Robert Durst sentenced to life in prison after murder conviction

Robert Pelaez
Robert Durst (right), the ex-husband of New Hyde Park native Kathleen McCormack (left) was sentenced to life in prison for the murder of his longtime friend, Susan Berman, on Thursday. (Photo courtesy of Wikimedia Commons)

Real-estate scion Robert Durst was sentenced to life in prison for the execution-style killing of longtime friend Susan Berman on Thursday — nearly 40 years after the disappearance of his first wife, Kathie McCormack of New Hyde Park.

The sentencing is the first murder conviction for Durst, the 78-year-old heir to the Manhattan-based Durst Organization who was arrested in connection with Berman’s death in 2015.

Los Angeles County Superior Court Judgde Mark Windham handed down the life sentence to Durst after he was convicted of first-degree murder in September, according to multiple reports.
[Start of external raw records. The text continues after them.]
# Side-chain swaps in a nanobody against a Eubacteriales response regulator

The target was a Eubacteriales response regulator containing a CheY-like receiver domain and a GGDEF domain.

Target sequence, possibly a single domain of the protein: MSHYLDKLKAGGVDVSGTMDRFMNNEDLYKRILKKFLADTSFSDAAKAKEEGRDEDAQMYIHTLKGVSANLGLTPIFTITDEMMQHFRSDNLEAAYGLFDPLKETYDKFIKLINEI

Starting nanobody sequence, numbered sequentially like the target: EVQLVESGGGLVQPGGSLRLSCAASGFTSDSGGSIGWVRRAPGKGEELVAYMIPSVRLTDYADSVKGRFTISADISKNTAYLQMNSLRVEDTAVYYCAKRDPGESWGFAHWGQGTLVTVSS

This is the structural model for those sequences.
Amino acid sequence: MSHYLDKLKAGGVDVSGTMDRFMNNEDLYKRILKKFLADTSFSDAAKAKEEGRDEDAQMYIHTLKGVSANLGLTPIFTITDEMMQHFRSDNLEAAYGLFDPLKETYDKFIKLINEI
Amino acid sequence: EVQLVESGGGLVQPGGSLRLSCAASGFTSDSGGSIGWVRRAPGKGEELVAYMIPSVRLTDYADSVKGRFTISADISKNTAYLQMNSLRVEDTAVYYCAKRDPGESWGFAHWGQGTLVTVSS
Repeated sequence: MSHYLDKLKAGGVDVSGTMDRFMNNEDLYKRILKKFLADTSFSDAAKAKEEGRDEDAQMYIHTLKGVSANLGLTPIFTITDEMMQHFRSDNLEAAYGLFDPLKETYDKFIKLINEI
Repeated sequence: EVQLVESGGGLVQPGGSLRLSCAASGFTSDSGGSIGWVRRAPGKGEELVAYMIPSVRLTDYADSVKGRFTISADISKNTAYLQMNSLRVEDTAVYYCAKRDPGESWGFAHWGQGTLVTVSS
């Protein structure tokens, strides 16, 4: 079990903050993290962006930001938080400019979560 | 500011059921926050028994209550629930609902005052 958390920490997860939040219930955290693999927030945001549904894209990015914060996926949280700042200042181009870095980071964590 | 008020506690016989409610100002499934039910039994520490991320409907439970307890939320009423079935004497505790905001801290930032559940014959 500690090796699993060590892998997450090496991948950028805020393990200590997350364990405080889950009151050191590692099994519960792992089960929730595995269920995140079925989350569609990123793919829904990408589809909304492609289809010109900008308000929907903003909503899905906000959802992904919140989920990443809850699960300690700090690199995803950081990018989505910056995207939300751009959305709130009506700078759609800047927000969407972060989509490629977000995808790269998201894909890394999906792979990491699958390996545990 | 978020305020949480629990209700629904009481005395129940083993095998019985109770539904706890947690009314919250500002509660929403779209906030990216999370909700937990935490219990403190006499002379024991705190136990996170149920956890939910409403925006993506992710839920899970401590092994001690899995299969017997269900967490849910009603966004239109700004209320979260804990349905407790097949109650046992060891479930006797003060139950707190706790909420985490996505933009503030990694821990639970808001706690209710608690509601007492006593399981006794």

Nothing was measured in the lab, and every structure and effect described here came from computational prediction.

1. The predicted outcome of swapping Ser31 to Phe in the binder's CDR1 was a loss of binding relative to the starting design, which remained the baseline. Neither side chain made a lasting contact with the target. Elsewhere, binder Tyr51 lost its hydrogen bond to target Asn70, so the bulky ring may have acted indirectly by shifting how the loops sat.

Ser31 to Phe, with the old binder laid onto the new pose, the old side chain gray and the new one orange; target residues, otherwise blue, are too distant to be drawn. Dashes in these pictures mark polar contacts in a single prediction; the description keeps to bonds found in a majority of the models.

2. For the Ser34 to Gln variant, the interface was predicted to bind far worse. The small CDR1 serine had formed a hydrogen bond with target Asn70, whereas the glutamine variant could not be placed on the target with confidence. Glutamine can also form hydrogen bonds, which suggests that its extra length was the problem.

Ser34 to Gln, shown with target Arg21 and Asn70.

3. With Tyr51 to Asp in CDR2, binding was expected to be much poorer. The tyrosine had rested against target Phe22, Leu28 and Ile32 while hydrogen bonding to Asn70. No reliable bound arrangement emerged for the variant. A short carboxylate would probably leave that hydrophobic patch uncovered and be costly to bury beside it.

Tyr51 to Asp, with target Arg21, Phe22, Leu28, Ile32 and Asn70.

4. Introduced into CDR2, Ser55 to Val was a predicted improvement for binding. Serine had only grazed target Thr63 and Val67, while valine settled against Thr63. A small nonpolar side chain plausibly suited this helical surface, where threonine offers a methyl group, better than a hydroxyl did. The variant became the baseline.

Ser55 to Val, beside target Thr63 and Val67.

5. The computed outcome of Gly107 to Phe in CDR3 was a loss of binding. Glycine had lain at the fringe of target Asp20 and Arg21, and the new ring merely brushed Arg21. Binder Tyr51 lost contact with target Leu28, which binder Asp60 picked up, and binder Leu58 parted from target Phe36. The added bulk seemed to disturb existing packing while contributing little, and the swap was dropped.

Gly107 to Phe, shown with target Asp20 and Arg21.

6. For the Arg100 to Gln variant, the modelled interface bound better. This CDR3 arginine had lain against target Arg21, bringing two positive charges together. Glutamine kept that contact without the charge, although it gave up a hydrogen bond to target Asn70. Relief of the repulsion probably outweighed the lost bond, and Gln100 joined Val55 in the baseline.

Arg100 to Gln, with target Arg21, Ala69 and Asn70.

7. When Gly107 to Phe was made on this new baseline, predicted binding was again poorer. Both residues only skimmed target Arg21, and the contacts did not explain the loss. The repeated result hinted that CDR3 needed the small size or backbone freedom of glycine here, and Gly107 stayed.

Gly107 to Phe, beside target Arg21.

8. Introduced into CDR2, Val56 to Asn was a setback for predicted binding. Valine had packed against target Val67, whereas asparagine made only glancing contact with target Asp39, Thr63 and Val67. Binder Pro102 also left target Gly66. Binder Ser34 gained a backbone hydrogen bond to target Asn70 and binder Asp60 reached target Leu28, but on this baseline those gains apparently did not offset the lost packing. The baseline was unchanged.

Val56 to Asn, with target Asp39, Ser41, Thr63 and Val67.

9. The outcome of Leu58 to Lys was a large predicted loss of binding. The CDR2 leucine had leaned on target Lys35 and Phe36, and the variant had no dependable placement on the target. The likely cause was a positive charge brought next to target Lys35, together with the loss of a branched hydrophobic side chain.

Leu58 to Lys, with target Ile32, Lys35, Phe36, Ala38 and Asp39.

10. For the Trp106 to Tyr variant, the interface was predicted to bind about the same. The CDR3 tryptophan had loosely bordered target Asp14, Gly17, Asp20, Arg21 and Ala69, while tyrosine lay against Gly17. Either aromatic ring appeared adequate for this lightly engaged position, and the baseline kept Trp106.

Durst was already required to be sentenced to life in prison without any chance of parole under California law.

Durst’s lawyer, Dick DeGuerin, reportedly said he plans to appeal, according to multiple reports. Efforts to reach DeGuerin or officials for comment were unavailing.
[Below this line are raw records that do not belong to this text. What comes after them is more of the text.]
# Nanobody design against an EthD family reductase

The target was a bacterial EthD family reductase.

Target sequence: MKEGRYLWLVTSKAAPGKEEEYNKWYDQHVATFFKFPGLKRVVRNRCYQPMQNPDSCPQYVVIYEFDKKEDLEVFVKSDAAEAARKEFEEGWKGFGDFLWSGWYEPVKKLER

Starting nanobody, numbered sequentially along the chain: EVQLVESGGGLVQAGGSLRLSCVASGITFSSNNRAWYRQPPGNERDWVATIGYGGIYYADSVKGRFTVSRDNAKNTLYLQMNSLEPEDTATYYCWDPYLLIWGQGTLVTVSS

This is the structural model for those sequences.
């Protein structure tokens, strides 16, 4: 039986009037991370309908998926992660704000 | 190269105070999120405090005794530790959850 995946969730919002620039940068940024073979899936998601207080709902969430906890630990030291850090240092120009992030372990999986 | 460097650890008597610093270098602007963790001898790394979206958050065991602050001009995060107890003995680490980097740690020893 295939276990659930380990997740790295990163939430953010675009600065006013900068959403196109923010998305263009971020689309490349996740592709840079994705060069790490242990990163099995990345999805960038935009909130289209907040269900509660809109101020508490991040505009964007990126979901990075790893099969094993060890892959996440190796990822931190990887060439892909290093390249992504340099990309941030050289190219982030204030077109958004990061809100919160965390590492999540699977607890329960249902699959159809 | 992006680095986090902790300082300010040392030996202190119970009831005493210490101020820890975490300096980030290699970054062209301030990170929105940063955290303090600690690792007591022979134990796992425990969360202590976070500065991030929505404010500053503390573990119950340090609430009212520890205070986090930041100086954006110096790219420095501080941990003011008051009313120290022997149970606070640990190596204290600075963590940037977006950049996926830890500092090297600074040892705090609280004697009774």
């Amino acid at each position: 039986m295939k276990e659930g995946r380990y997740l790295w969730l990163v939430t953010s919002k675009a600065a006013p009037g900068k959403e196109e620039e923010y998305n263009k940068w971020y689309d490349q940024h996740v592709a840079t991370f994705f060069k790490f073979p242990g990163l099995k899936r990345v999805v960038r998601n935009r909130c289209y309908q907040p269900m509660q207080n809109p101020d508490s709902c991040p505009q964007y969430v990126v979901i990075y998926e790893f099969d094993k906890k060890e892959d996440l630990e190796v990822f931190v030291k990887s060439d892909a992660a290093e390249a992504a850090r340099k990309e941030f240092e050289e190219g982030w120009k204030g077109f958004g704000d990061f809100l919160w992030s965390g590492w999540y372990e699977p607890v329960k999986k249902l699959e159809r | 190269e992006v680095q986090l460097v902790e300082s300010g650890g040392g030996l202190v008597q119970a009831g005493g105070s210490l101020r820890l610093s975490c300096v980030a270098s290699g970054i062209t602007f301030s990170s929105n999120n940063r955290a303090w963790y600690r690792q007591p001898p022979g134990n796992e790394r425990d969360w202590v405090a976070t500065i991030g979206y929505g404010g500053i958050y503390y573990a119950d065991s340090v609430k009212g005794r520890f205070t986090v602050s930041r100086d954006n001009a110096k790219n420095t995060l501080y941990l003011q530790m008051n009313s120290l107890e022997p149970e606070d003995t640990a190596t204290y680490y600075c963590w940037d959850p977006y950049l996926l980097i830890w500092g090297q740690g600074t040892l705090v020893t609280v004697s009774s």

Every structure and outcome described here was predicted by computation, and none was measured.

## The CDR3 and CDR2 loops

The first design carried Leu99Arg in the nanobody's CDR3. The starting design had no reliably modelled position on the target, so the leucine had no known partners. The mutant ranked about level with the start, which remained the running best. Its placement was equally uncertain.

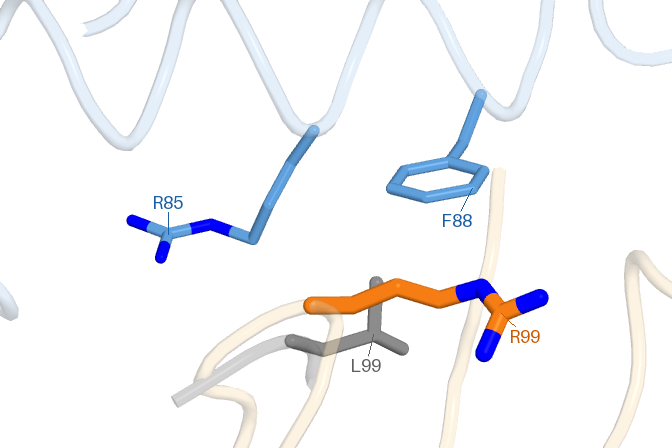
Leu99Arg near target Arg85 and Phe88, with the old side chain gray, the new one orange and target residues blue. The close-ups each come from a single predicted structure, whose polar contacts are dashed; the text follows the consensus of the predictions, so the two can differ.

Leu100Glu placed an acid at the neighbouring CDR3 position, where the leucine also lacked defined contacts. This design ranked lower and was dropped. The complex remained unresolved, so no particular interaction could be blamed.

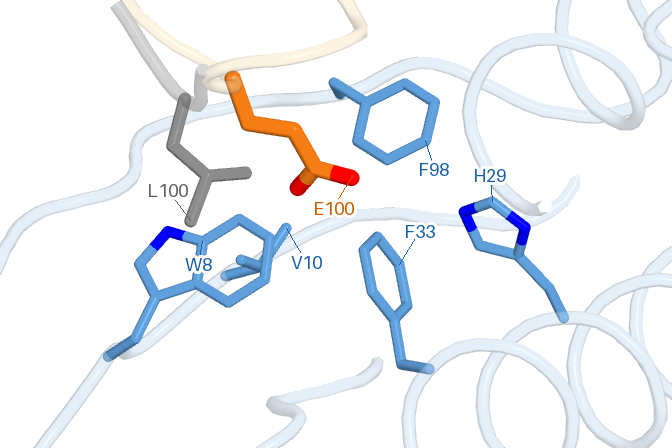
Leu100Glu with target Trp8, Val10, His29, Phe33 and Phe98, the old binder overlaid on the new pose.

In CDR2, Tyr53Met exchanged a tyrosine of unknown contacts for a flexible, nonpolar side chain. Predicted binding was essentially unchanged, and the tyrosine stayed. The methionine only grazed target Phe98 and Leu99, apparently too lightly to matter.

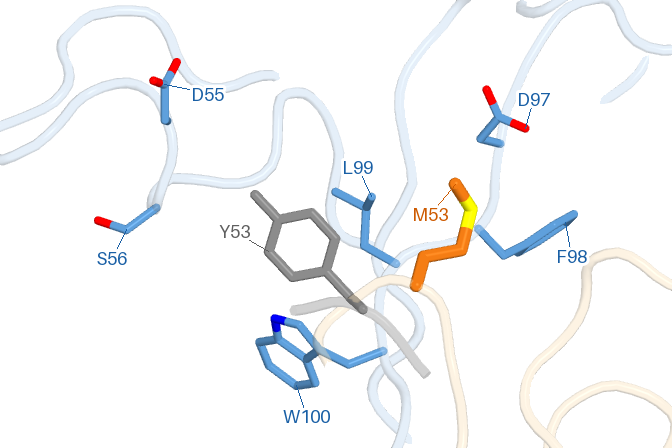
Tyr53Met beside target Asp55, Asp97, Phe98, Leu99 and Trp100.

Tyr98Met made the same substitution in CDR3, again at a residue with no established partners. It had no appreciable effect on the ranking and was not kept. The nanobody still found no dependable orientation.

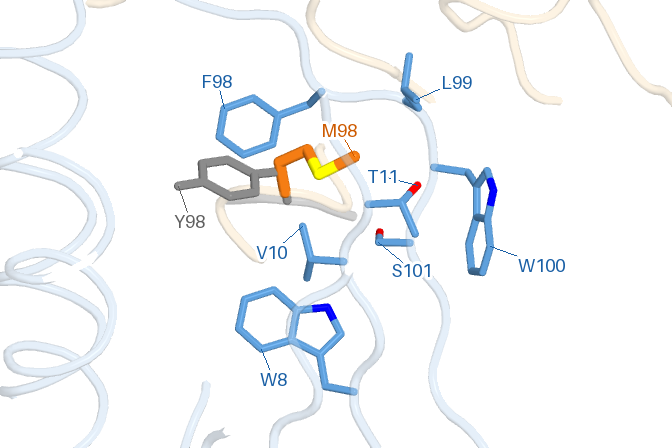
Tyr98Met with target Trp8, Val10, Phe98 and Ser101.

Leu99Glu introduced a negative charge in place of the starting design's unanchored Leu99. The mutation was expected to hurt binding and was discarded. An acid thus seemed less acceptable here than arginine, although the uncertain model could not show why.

Berman, a journalist, was found dead in 2000 on Christmas Eve, lying in a pool of blood after being shot in the back of the head in her Los Angeles home. 

Prosecutors claimed Durst first murdered McCormack — his first wife and a New Hyde Park resident — who was looking to divorce him, then shot Berman to cover his tracks. 
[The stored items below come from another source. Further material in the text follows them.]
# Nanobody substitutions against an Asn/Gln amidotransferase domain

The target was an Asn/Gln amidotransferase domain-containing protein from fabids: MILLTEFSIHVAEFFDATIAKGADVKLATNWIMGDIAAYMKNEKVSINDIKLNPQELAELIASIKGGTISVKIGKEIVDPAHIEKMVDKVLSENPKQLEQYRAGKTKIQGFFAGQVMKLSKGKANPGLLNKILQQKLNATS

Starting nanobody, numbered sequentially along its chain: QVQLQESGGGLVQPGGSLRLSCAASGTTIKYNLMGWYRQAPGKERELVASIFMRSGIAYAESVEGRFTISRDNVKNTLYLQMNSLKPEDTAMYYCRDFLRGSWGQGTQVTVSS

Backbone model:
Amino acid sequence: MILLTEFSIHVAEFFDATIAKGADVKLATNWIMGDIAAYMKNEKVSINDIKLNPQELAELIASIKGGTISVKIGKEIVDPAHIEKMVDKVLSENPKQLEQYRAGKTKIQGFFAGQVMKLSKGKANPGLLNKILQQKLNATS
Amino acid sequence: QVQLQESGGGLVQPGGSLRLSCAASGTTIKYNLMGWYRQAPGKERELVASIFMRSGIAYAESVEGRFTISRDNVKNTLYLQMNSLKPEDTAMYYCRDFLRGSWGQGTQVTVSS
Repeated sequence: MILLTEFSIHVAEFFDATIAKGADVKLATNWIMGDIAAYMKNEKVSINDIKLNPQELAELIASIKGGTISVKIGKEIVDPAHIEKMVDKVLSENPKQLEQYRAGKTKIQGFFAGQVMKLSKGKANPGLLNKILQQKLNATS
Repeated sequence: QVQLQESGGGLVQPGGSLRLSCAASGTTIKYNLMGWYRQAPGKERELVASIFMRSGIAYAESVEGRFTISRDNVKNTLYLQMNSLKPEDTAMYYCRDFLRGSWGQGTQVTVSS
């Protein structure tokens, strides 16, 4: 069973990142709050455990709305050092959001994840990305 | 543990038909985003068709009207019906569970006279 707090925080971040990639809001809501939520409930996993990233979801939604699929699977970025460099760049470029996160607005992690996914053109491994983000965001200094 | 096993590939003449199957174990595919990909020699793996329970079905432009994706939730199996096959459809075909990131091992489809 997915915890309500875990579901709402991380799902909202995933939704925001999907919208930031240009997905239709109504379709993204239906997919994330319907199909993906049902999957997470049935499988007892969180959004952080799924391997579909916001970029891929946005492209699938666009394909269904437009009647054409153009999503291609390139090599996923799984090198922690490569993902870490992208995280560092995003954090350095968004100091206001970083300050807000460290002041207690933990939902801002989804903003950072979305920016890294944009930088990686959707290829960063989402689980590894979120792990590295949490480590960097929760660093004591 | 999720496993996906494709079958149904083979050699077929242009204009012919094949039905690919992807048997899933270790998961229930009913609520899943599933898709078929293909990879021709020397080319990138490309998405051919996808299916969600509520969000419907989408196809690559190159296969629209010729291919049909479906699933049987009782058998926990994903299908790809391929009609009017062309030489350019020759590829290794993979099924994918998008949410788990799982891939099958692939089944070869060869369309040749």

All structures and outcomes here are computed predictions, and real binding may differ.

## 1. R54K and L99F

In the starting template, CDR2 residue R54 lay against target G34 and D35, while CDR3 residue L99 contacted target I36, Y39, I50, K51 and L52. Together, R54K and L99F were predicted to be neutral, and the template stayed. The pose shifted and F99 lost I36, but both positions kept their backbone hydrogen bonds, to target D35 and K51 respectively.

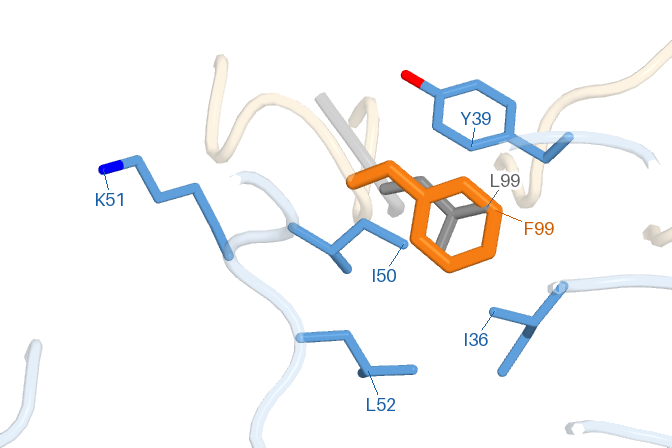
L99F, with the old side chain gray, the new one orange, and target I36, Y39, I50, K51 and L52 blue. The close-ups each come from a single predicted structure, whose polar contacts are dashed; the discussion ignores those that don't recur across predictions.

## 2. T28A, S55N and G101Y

McCormack disappeared on Jan. 31, 1982; her body was never found. Thirty-six years after her disappearance, McCormack was declared dead by a Manhattan court in 2017. Earlier this year, the Westchester County district attorney’s office reopened the cold case investigating McCormack’s disappearance. 

“Not a single day goes by that we do not think about our beautiful, smart and kind sister Kathleen,” the McCormack family said in a statement to News12 last month. “Today, more than ever before, it is clear that she was murdered by Robert Durst in Westchester County. The justice system in Los Angeles has finally served the Berman family. It is now time for Westchester to do the same for the McCormack family and charge Durst for the murder of his wife, Kathie, which occurred almost forty years ago.”

Efforts to reach a family member for comment were unavailing.

Durst was acquitted in the 2001 slaying of Morris Black, his elderly neighbor in Galveston, Texas, whose body was dismembered with an ax and bone saw. Prosecutors have tied the Black murder to alleged attempts by Durst to cover his tracks.

At the conclusion of the HBO true crime series “The Jinx” by filmmaker Andrew Jarecki, Durst, upon being confronted with new evidence in the murder of Berman, mutters to himself in the bathroom.

On a recording picked up by a live microphone, he says, “What the hell did I do? Killed them all, of course.”